The mutation can be spontaneous or inherited and results in abnormal production of the dystrophin protein. The DMD gene is expressed predominantly in skeletal, smooth and cardiac muscle thus an impairment in dystrophin production primarily affects these types of muscle.[1] However, some variants of dystrophin are also expressed in the brain which might explain the cognitive impairments that can be observed with BMD and DMD.[1]
Cross-sections of muscle affected by DMD are “characterized by variable degrees of atrophy, hypertrophy, myonecrosis, regeneration and endomysial fibrosis.”[1] Muscles affected by BMD show similar but milder changes compared to muscles of boys with DMD of the same age. Research findings suggest that dystrophin loss in combination with calcium influx (from membrane damage) and muscle contraction causes damage to muscle tissue.[1]
In a review by Wilson et al (2018),[1] the authors reference Monaco et al's reading frame theory which argues that “if a deletion leads to a shift in the open reading frame, then premature termination results in a truncated protein (or no protein), which is often associated with the DMD phenotype (Blake et al., 2002). By contrast, if a deletion does not result in a frameshift, then a partially functional, abnormally small dystrophin protein is often produced, resulting in the BMD phenotype (Blake et al., 2002).” Wilson et al (2018) note that although >90% of cases support this theory, some contradictory cases have been documented (e.g. milder phenotype despite out-of-frame deletions and severe phenotype despite deletions that did not disrupt the reading frame) therefore there may be additional modifiers that affect the phenotype of the disease.[1]

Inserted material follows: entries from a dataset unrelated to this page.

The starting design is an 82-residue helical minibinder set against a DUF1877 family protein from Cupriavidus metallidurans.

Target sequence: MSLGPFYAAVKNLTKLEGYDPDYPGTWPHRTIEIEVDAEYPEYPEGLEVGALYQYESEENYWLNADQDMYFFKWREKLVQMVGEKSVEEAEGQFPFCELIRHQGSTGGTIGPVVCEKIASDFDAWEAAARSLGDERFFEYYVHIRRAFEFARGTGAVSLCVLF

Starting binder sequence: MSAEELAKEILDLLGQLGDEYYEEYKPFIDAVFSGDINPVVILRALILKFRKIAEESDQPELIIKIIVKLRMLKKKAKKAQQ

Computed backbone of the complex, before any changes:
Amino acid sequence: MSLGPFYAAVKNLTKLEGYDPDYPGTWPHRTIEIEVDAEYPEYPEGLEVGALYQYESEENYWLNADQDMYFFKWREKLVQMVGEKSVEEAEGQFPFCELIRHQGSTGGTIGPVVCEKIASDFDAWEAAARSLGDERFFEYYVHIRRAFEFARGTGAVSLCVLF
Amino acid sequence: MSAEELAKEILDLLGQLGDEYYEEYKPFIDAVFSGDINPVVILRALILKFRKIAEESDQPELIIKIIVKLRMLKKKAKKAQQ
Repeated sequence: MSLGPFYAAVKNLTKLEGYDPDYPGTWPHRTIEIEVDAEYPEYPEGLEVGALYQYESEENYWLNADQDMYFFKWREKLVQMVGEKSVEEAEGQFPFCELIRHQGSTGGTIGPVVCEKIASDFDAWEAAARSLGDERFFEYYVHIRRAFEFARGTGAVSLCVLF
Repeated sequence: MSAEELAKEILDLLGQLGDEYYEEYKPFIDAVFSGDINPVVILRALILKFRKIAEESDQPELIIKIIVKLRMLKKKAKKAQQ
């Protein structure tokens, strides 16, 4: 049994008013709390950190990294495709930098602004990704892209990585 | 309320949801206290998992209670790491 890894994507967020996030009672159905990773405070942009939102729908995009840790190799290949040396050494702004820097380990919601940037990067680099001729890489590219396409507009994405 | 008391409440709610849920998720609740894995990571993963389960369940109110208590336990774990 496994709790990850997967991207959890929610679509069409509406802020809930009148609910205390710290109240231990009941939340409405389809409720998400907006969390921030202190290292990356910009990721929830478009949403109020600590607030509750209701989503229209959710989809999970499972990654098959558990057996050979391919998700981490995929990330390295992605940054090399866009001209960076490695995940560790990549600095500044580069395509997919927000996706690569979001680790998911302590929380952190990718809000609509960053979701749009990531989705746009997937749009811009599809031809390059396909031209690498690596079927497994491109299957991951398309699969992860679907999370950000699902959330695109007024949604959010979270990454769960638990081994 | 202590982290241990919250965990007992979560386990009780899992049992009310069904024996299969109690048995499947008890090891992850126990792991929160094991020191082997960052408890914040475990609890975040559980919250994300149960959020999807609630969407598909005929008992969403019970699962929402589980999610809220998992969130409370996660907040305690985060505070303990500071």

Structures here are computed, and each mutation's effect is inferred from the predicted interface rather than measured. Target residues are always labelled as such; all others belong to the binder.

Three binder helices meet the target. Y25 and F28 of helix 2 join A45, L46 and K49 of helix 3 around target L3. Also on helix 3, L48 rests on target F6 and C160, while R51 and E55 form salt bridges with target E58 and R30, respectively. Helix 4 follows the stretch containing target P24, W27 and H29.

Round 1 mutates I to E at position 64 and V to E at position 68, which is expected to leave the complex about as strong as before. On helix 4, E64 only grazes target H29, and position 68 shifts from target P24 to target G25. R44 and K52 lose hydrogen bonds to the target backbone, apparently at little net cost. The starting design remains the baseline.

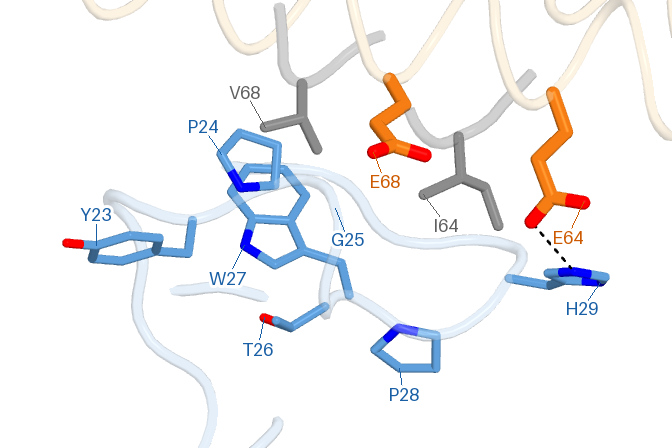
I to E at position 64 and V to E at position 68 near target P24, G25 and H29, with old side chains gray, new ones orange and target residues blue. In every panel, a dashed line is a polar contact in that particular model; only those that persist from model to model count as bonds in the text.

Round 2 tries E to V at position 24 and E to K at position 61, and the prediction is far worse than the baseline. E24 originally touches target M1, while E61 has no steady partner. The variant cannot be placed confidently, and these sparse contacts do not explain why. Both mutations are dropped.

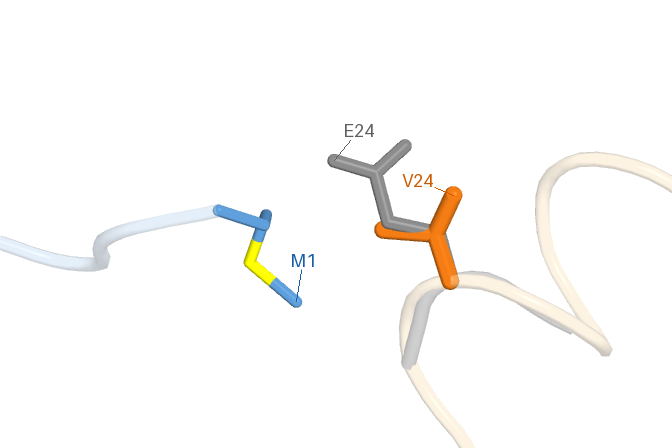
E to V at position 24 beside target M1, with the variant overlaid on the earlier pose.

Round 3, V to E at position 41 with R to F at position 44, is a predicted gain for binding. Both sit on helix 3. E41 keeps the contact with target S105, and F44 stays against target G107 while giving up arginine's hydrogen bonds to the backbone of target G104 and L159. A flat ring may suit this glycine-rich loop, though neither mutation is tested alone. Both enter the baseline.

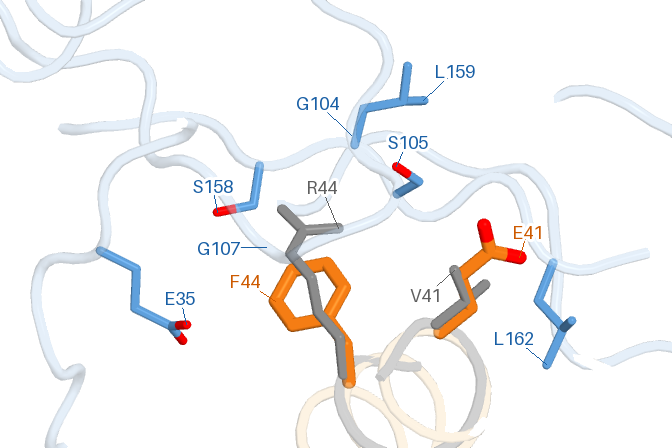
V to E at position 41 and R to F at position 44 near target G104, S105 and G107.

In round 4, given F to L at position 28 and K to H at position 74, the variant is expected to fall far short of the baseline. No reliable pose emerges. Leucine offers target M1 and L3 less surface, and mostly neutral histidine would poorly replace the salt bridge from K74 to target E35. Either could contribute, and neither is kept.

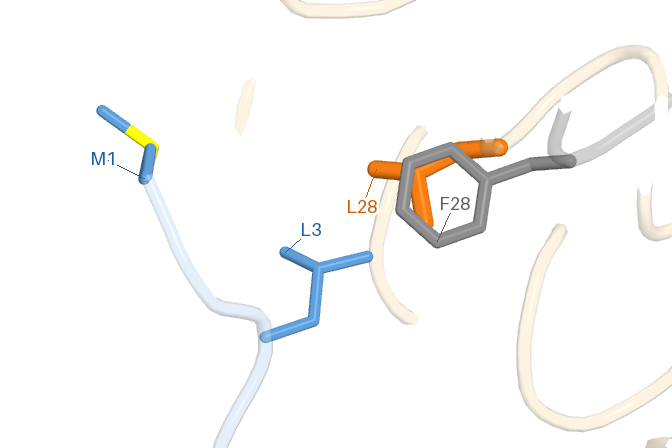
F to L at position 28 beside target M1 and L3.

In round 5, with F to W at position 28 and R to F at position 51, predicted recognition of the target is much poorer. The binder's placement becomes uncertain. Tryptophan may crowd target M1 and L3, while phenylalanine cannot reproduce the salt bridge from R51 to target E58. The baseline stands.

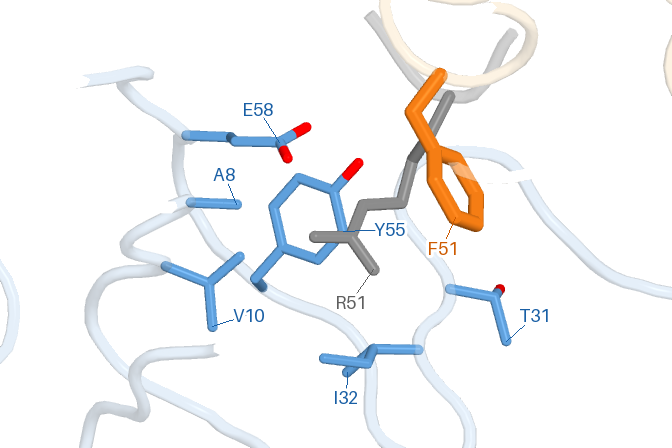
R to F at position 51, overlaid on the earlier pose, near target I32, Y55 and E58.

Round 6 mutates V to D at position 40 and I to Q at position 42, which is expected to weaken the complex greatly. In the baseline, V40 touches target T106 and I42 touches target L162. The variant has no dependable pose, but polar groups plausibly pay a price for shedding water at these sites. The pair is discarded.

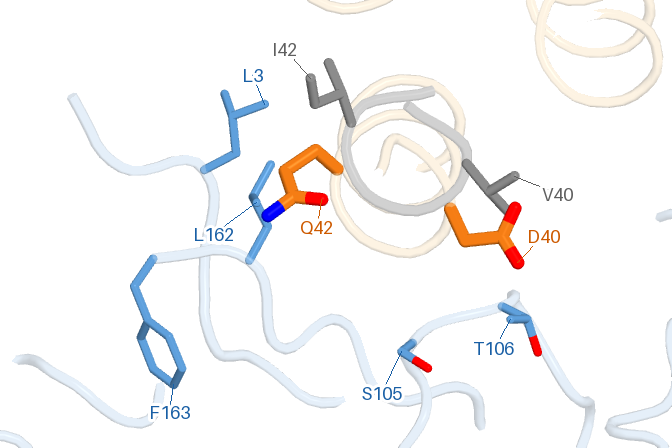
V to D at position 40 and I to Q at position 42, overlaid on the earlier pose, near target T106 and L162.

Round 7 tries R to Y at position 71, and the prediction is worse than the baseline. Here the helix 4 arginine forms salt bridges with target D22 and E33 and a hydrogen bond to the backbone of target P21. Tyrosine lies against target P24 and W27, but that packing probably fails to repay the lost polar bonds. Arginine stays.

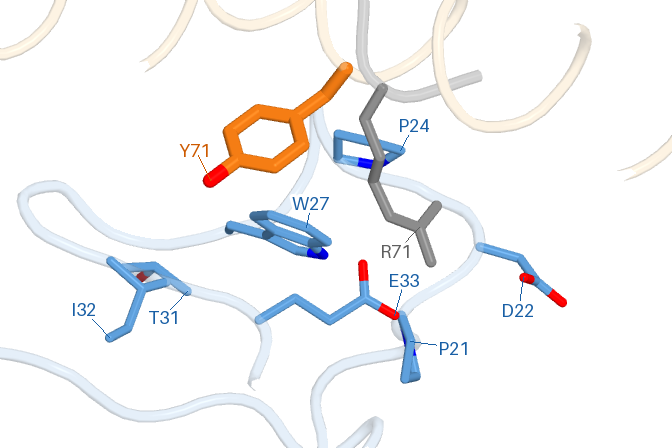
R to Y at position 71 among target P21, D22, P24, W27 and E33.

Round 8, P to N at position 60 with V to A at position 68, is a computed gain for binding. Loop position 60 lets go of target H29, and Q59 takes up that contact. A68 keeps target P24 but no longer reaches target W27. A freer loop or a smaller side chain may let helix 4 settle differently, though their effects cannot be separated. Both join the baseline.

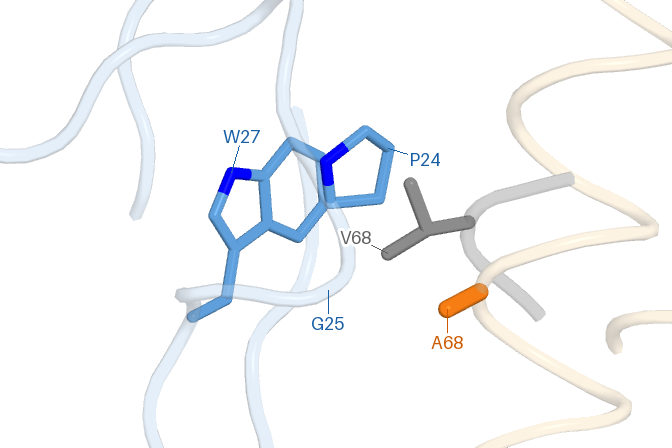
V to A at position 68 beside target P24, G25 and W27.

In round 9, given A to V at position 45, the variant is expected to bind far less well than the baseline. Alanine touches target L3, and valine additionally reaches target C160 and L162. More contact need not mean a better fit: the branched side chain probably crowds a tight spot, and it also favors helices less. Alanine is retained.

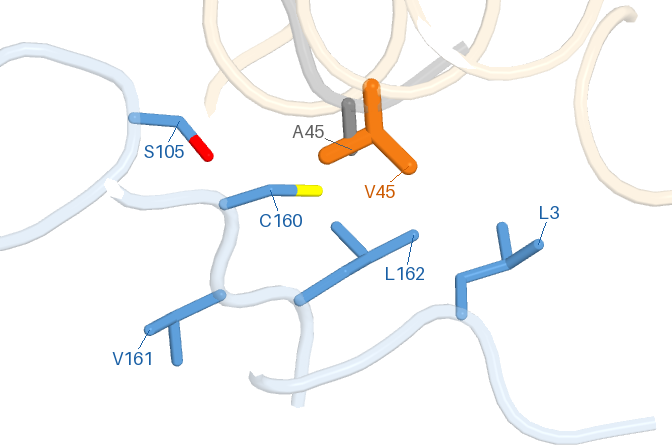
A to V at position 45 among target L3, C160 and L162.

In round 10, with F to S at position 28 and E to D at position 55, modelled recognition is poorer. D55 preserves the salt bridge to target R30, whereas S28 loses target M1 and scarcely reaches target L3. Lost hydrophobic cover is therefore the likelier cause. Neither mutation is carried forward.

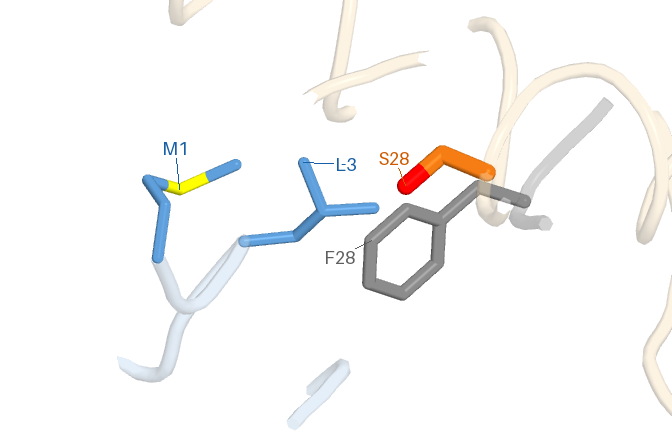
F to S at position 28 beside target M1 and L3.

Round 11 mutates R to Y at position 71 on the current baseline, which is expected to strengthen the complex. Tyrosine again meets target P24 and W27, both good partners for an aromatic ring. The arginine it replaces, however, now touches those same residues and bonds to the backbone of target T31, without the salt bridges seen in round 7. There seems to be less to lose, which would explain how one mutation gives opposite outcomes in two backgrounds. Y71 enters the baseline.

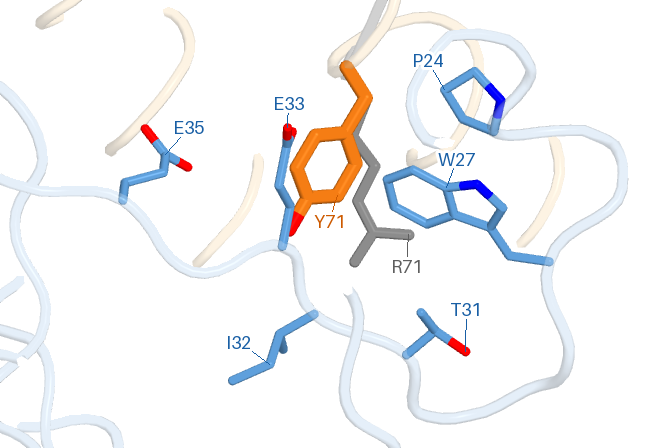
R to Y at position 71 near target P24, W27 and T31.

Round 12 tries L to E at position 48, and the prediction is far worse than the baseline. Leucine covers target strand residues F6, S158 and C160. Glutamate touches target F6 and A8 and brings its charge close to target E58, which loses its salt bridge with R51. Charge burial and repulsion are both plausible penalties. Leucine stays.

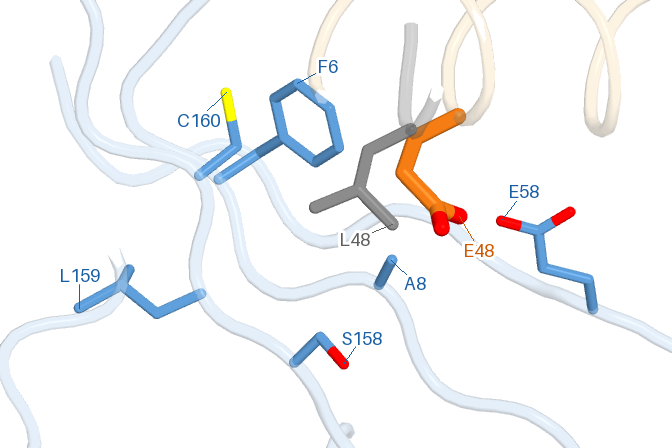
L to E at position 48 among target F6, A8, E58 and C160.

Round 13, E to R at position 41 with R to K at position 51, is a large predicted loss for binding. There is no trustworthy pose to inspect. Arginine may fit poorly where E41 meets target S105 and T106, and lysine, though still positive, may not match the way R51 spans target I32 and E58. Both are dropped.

Boys with DMD are usually diagnosed at 4 or 5 years old, are often wheelchair dependent in their early teenage years and die from cardiorespiratory complications at around 30 years old. In contrast, those with BMD experience later onset of dysfunction and diagnosis (mean onset 12 years old), remain ambulatory into their 20s, have more variable onset of cardiac issues and have longer life expectancy.